- Task
Look for the word "just" in the data below, and copy every line that holds it.

- Saved entries
--

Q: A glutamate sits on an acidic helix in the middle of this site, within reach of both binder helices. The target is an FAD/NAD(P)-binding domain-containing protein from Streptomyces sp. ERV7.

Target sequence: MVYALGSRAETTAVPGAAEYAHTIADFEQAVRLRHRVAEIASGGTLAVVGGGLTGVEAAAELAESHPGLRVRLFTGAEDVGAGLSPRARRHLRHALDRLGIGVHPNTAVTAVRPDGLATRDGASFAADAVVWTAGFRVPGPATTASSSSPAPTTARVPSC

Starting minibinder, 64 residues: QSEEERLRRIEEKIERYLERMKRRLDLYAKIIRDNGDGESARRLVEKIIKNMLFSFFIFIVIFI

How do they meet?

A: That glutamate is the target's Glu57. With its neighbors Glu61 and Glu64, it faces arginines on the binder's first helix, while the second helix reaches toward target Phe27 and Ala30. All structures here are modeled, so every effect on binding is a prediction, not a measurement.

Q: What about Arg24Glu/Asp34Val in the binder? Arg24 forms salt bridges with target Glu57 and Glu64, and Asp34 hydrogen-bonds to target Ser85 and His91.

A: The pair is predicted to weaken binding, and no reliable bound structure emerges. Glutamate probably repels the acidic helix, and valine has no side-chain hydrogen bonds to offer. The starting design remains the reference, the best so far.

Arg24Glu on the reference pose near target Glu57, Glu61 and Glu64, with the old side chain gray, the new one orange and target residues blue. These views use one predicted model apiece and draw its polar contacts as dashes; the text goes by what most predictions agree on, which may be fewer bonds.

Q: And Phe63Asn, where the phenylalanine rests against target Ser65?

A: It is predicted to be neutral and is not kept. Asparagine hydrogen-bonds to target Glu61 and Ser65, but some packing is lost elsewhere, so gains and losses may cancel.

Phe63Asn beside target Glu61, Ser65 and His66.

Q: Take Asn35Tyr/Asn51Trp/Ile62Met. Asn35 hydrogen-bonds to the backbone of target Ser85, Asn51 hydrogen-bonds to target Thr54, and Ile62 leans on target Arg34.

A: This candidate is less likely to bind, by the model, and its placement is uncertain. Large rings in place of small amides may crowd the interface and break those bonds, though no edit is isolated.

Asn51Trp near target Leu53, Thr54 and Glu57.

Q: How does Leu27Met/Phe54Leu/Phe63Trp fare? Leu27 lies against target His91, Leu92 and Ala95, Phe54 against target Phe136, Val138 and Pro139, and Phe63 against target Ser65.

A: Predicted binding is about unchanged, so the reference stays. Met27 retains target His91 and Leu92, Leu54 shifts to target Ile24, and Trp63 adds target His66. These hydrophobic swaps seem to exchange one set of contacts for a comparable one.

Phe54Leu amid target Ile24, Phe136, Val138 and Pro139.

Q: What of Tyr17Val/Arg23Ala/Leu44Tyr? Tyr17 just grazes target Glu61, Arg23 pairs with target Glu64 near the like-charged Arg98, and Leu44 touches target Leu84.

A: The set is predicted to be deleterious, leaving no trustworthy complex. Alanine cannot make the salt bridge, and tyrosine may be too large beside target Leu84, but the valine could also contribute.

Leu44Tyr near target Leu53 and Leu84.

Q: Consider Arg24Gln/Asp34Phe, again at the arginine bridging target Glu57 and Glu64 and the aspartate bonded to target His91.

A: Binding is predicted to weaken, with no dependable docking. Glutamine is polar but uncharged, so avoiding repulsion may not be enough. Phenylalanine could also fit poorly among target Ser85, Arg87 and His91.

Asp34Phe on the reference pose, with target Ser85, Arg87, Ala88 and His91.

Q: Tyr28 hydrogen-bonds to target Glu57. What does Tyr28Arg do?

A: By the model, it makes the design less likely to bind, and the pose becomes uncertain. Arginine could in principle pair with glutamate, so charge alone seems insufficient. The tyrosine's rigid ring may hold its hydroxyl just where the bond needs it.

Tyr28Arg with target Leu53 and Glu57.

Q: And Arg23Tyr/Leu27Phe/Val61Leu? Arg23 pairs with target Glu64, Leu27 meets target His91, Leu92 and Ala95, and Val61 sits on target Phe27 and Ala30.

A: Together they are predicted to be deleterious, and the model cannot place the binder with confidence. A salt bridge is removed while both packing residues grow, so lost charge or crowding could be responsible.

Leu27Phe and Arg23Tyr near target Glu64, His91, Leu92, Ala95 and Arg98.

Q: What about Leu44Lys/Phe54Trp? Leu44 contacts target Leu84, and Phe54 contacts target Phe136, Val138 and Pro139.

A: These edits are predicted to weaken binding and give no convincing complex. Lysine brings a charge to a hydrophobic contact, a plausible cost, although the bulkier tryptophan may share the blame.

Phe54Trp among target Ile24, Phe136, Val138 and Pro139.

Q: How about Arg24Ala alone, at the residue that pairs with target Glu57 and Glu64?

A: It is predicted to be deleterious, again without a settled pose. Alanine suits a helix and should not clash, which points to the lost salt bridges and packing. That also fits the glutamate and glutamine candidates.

--

- Answer for this exercise
Q: What of Tyr17Val/Arg23Ala/Leu44Tyr? Tyr17 just grazes target Glu61, Arg23 pairs with target Glu64 near the like-charged Arg98, and Leu44 touches target Leu84.
A: By the model, it makes the design less likely to bind, and the pose becomes uncertain. Arginine could in principle pair with glutamate, so charge alone seems insufficient. The tyrosine's rigid ring may hold its hydroxyl just where the bond needs it.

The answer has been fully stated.